During the Spring 2014 semester, the DHC is offering a series of
semiweekly workshops designed to provide hands on introductions to
many tools in the toolkit. In the workshops, guided tours of feature
sets are complemented by discussions of use case scenarios that
illustrate the software’s utility in academic settings. The
first 100 participants will also be provided with a physical toolkit
on a flash drive. The DHC website will also host a forum for
participants to offer and seek peer-support.
Finally, as community-developed projects, most of these open-source
tools themselves have dedicated forums, tutorials, wikis, and
documentation which can be easily googled.
The Philosophy of Open Software in Academia
Academic freedom embraces the pursuit of ideas and inquiry through research and teaching. In the digital age, the tools we access both enable and constrain the expression of ideas. So it is consistent with the principles of liberal learning that students and teachers make informed, empowered, and responsible choices about software use.
informed users value accessible tools that complement their learning needs
responsible users seek tools which conform to copyright and licensing rules
Within the the university system system, academic freedom for faculty includes the right to select appropriate media and teaching aids. Free and Open Source Software is based on a similar commitment to user choice. In recent years, the IT practices at many academic institutions have been dominated by proprietary software which tends to “lock” users to their products and which also tend to limit access through closed formats and DRM restrictions. Many academics view this as creating a tension with the mission of universities and libraries to promote the circulation of ideas.
The Center for Digital Humanities and Culture is pleased to present its Open Source Toolkit to the IUP community. The goals of this open source (OS) toolkit are to help members of the academic community evaluate the utility of open source tools for learning, research, and service; and to promote digital literacy and agency through informed adoption of digital tools. By selecting a palette of established open-source tools, we hope to provide users with a positive and relevant experience of open source software, so that they can better integrate appropriate technology tools into their professional lives.
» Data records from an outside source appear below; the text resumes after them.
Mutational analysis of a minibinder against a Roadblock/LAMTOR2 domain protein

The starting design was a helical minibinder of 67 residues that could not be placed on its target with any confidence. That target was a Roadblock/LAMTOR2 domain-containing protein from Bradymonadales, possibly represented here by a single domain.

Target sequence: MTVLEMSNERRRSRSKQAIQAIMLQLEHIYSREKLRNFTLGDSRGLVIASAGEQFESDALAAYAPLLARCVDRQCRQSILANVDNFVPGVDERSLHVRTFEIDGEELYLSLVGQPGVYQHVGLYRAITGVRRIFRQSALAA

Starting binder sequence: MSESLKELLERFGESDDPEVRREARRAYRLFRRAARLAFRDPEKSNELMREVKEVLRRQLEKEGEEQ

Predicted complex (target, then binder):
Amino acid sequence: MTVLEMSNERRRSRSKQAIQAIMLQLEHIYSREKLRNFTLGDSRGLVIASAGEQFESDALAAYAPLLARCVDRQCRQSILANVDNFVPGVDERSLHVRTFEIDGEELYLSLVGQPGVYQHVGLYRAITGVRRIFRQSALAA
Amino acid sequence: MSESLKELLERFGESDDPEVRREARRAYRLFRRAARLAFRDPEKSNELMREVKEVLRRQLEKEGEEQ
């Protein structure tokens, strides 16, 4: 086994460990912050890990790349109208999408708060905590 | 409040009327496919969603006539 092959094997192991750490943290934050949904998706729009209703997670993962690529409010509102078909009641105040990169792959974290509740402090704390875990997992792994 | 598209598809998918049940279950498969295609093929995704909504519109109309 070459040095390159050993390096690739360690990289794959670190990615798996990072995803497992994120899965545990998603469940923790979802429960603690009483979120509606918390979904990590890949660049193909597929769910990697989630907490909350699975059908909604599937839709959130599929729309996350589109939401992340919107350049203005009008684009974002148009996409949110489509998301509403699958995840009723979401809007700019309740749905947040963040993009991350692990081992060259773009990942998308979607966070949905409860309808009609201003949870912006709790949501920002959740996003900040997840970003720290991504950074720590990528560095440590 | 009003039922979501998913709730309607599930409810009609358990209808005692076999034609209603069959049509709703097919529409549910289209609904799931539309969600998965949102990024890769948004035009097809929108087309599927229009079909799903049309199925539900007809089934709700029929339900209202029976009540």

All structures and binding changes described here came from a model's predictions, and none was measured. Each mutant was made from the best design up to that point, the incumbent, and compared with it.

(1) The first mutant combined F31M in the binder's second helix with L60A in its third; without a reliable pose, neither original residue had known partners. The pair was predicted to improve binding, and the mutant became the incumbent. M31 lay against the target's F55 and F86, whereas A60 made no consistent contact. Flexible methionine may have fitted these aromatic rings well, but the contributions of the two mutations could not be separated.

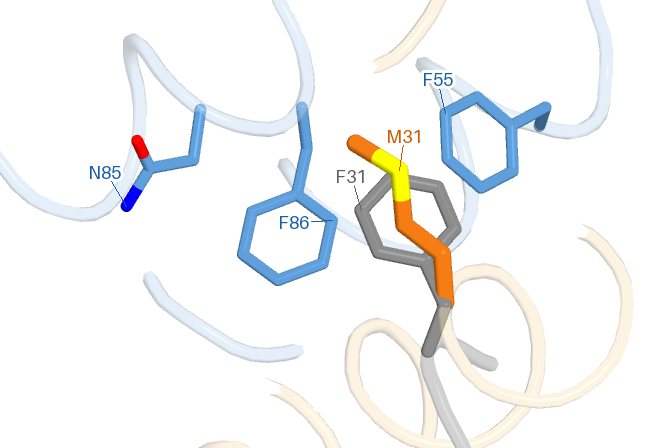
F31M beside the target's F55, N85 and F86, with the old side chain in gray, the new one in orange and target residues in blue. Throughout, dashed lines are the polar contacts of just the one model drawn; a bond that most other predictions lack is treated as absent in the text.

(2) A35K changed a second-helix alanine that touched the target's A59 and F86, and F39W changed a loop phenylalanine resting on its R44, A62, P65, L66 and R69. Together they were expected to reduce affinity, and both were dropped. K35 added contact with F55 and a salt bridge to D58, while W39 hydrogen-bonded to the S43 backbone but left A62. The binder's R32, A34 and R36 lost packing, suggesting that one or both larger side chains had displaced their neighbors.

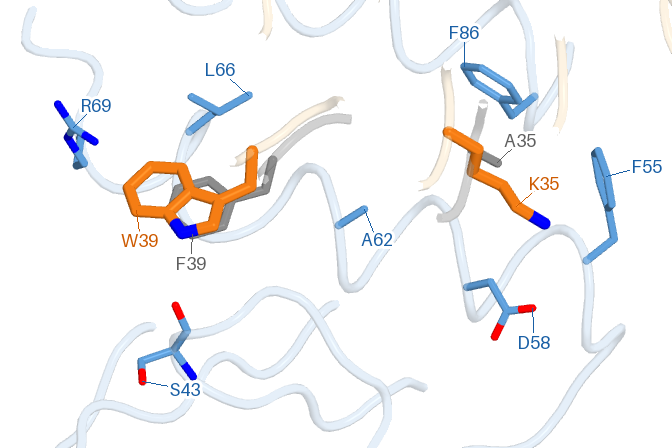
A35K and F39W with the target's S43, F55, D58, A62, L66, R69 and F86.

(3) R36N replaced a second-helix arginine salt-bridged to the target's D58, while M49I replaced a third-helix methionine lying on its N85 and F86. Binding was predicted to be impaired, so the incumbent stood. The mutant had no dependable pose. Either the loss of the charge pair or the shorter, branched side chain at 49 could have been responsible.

In selecting tools for inclusion, the DHC committee prioritized software that served common academic needs. When several similar tools were presented, we opted for tools that were stable and cross platform. The toolkit itself is offered on a convenient flash-drive configured with Windows compatible versions of the software. But wherever possible, we have chosen tools which will equally operate on Mac and Linux systems.
To ease exploration and adoption of these tools, the DHC has packaged them on a flash drive and enabled them to run without being installed or requiring administrative privileges. Essentially, users can take your programs with them through this flash drive. Should they desire, each and every program is available for download and installation for use on personal computers. Generally, the programs will run even more effectively when installed on the user’s own machine, should they choose to do so.
Over the coming months, the DHC will offer a series of open workshops to help users begin to adopt these tools. Additionally, the DHC website will provide a space for IUP users to share their experiences and questions as they use the tools. While almost every tool included has an international community of users who provide collaborative support and feedback, we hope that the DHC website will serve as a channel for the IUP community to mutually support Open Source users on campus.